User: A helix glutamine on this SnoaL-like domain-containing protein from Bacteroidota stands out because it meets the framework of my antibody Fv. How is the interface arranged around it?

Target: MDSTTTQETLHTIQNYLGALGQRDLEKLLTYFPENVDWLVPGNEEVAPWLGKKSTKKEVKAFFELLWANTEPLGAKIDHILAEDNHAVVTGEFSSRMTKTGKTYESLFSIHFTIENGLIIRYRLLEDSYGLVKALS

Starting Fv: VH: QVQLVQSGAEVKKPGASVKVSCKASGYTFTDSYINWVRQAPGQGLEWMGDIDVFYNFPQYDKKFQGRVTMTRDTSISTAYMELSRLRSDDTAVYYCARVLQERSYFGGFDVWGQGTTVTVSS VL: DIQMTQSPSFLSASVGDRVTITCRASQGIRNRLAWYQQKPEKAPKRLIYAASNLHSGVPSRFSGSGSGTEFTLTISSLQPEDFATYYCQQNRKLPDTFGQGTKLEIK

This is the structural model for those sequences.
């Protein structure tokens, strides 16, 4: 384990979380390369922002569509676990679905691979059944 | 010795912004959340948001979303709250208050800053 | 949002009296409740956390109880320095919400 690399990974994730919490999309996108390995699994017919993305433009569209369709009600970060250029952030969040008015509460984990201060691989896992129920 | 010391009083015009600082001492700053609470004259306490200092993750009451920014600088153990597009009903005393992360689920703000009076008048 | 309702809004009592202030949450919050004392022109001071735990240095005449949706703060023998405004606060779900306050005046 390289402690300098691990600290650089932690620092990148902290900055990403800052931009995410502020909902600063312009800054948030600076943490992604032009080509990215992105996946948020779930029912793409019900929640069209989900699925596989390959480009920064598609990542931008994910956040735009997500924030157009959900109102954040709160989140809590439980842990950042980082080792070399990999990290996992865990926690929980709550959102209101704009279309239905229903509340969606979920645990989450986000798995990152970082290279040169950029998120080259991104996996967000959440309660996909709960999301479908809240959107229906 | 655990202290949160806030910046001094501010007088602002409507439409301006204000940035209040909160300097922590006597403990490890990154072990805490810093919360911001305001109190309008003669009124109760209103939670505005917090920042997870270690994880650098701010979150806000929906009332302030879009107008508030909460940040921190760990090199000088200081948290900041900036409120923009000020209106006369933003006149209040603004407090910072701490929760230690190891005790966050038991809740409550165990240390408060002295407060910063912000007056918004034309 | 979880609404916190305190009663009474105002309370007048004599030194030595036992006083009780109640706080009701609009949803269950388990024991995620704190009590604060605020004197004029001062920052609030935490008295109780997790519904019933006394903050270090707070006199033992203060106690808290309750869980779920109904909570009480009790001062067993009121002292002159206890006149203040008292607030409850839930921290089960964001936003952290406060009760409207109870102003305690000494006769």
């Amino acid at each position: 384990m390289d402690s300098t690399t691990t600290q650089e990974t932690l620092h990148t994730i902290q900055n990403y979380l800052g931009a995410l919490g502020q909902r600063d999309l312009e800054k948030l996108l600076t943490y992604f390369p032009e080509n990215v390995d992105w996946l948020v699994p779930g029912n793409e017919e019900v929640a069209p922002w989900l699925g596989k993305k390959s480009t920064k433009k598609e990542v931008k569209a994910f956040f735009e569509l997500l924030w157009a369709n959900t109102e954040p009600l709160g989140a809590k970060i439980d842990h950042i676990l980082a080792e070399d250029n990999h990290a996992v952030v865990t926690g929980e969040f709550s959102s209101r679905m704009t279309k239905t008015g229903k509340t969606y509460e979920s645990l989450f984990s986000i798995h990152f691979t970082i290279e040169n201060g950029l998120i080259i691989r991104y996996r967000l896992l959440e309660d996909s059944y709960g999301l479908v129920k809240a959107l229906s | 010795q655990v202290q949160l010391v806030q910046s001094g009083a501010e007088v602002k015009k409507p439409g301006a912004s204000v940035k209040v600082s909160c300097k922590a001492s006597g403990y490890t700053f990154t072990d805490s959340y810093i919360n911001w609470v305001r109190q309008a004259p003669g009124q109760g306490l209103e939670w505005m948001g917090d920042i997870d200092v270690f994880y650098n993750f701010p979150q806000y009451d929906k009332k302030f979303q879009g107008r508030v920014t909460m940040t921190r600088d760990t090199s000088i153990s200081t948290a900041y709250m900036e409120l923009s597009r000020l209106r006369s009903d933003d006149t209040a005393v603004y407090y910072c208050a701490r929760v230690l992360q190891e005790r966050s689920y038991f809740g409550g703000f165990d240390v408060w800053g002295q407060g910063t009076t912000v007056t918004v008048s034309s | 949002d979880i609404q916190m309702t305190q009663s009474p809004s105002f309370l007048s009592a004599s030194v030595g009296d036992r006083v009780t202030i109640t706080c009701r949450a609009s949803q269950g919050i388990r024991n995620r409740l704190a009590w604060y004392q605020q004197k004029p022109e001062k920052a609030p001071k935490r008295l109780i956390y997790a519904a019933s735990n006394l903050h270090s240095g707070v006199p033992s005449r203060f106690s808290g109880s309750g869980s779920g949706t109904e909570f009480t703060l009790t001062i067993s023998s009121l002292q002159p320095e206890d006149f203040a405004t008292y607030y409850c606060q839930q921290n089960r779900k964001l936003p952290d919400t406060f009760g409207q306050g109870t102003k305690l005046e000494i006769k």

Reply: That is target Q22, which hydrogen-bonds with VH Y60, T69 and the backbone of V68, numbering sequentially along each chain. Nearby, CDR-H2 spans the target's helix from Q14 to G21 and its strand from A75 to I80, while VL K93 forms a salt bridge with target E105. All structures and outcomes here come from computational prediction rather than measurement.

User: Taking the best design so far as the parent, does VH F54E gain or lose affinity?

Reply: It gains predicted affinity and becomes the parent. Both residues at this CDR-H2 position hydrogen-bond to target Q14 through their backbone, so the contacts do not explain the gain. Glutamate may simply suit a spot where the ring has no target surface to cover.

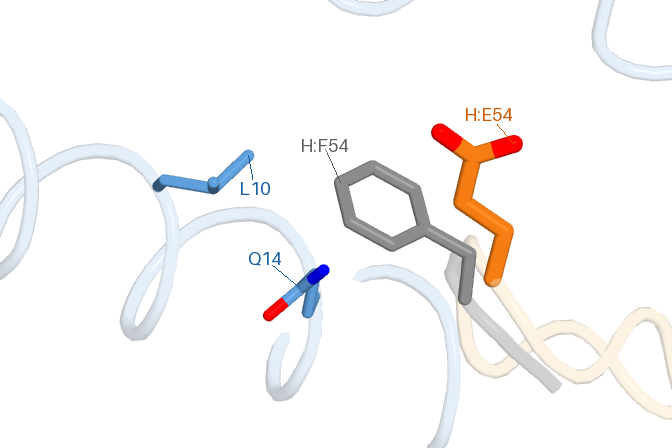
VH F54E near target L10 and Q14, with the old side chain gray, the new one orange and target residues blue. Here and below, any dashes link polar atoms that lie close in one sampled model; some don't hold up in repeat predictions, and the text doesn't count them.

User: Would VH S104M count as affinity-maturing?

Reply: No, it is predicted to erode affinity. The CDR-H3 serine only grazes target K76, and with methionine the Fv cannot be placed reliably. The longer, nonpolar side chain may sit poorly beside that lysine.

_WORK REQUEST_
Return the listing verbatim, pictures omitted.

_EXERCISE ANSWER_
User: A helix glutamine on this SnoaL-like domain-containing protein from Bacteroidota stands out because it meets the framework of my antibody Fv. How is the interface arranged around it?

Target: MDSTTTQETLHTIQNYLGALGQRDLEKLLTYFPENVDWLVPGNEEVAPWLGKKSTKKEVKAFFELLWANTEPLGAKIDHILAEDNHAVVTGEFSSRMTKTGKTYESLFSIHFTIENGLIIRYRLLEDSYGLVKALS

Starting Fv: VH: QVQLVQSGAEVKKPGASVKVSCKASGYTFTDSYINWVRQAPGQGLEWMGDIDVFYNFPQYDKKFQGRVTMTRDTSISTAYMELSRLRSDDTAVYYCARVLQERSYFGGFDVWGQGTTVTVSS VL: DIQMTQSPSFLSASVGDRVTITCRASQGIRNRLAWYQQKPEKAPKRLIYAASNLHSGVPSRFSGSGSGTEFTLTISSLQPEDFATYYCQQNRKLPDTFGQGTKLEIK

This is the structural model for those sequences.
């Protein structure tokens, strides 16, 4: 384990979380390369922002569509676990679905691979059944 | 010795912004959340948001979303709250208050800053 | 949002009296409740956390109880320095919400 690399990974994730919490999309996108390995699994017919993305433009569209369709009600970060250029952030969040008015509460984990201060691989896992129920 | 010391009083015009600082001492700053609470004259306490200092993750009451920014600088153990597009009903005393992360689920703000009076008048 | 309702809004009592202030949450919050004392022109001071735990240095005449949706703060023998405004606060779900306050005046 390289402690300098691990600290650089932690620092990148902290900055990403800052931009995410502020909902600063312009800054948030600076943490992604032009080509990215992105996946948020779930029912793409019900929640069209989900699925596989390959480009920064598609990542931008994910956040735009997500924030157009959900109102954040709160989140809590439980842990950042980082080792070399990999990290996992865990926690929980709550959102209101704009279309239905229903509340969606979920645990989450986000798995990152970082290279040169950029998120080259991104996996967000959440309660996909709960999301479908809240959107229906 | 655990202290949160806030910046001094501010007088602002409507439409301006204000940035209040909160300097922590006597403990490890990154072990805490810093919360911001305001109190309008003669009124109760209103939670505005917090920042997870270690994880650098701010979150806000929906009332302030879009107008508030909460940040921190760990090199000088200081948290900041900036409120923009000020209106006369933003006149209040603004407090910072701490929760230690190891005790966050038991809740409550165990240390408060002295407060910063912000007056918004034309 | 979880609404916190305190009663009474105002309370007048004599030194030595036992006083009780109640706080009701609009949803269950388990024991995620704190009590604060605020004197004029001062920052609030935490008295109780997790519904019933006394903050270090707070006199033992203060106690808290309750869980779920109904909570009480009790001062067993009121002292002159206890006149203040008292607030409850839930921290089960964001936003952290406060009760409207109870102003305690000494006769």
């Amino acid at each position: 384990m390289d402690s300098t690399t691990t600290q650089e990974t932690l620092h990148t994730i902290q900055n990403y979380l800052g931009a995410l919490g502020q909902r600063d999309l312009e800054k948030l996108l600076t943490y992604f390369p032009e080509n990215v390995d992105w996946l948020v699994p779930g029912n793409e017919e019900v929640a069209p922002w989900l699925g596989k993305k390959s480009t920064k433009k598609e990542v931008k569209a994910f956040f735009e569509l997500l924030w157009a369709n959900t109102e954040p009600l709160g989140a809590k970060i439980d842990h950042i676990l980082a080792e070399d250029n990999h990290a996992v952030v865990t926690g929980e969040f709550s959102s209101r679905m704009t279309k239905t008015g229903k509340t969606y509460e979920s645990l989450f984990s986000i798995h990152f691979t970082i290279e040169n201060g950029l998120i080259i691989r991104y996996r967000l896992l959440e309660d996909s059944y709960g999301l479908v129920k809240a959107l229906s | 010795q655990v202290q949160l010391v806030q910046s001094g009083a501010e007088v602002k015009k409507p439409g301006a912004s204000v940035k209040v600082s909160c300097k922590a001492s006597g403990y490890t700053f990154t072990d805490s959340y810093i919360n911001w609470v305001r109190q309008a004259p003669g009124q109760g306490l209103e939670w505005m948001g917090d920042i997870d200092v270690f994880y650098n993750f701010p979150q806000y009451d929906k009332k302030f979303q879009g107008r508030v920014t909460m940040t921190r600088d760990t090199s000088i153990s200081t948290a900041y709250m900036e409120l923009s597009r000020l209106r006369s009903d933003d006149t209040a005393v603004y407090y910072c208050a701490r929760v230690l992360q190891e005790r966050s689920y038991f809740g409550g703000f165990d240390v408060w800053g002295q407060g910063t009076t912000v007056t918004v008048s034309s | 949002d979880i609404q916190m309702t305190q009663s009474p809004s105002f309370l007048s009592a004599s030194v030595g009296d036992r006083v009780t202030i109640t706080c009701r949450a609009s949803q269950g919050i388990r024991n995620r409740l704190a009590w604060y004392q605020q004197k004029p022109e001062k920052a609030p001071k935490r008295l109780i956390y997790a519904a019933s735990n006394l903050h270090s240095g707070v006199p033992s005449r203060f106690s808290g109880s309750g869980s779920g949706t109904e909570f009480t703060l009790t001062i067993s023998s009121l002292q002159p320095e206890d006149f203040a405004t008292y607030y409850c606060q839930q921290n089960r779900k964001l936003p952290d919400t406060f009760g409207q306050g109870t102003k305690l005046e000494i006769k």

Reply: That is target Q22, which hydrogen-bonds with VH Y60, T69 and the backbone of V68, numbering sequentially along each chain. Nearby, CDR-H2 spans the target's helix from Q14 to G21 and its strand from A75 to I80, while VL K93 forms a salt bridge with target E105. All structures and outcomes here come from computational prediction rather than measurement.

User: Taking the best design so far as the parent, does VH F54E gain or lose affinity?

Reply: It gains predicted affinity and becomes the parent. Both residues at this CDR-H2 position hydrogen-bond to target Q14 through their backbone, so the contacts do not explain the gain. Glutamate may simply suit a spot where the ring has no target surface to cover.

VH F54E near target L10 and Q14, with the old side chain gray, the new one orange and target residues blue. Here and below, any dashes link polar atoms that lie close in one sampled model; some don't hold up in repeat predictions, and the text doesn't count them.

User: Would VH S104M count as affinity-maturing?

Reply: No, it is predicted to erode affinity. The CDR-H3 serine only grazes target K76, and with methionine the Fv cannot be placed reliably. The longer, nonpolar side chain may sit poorly beside that lysine.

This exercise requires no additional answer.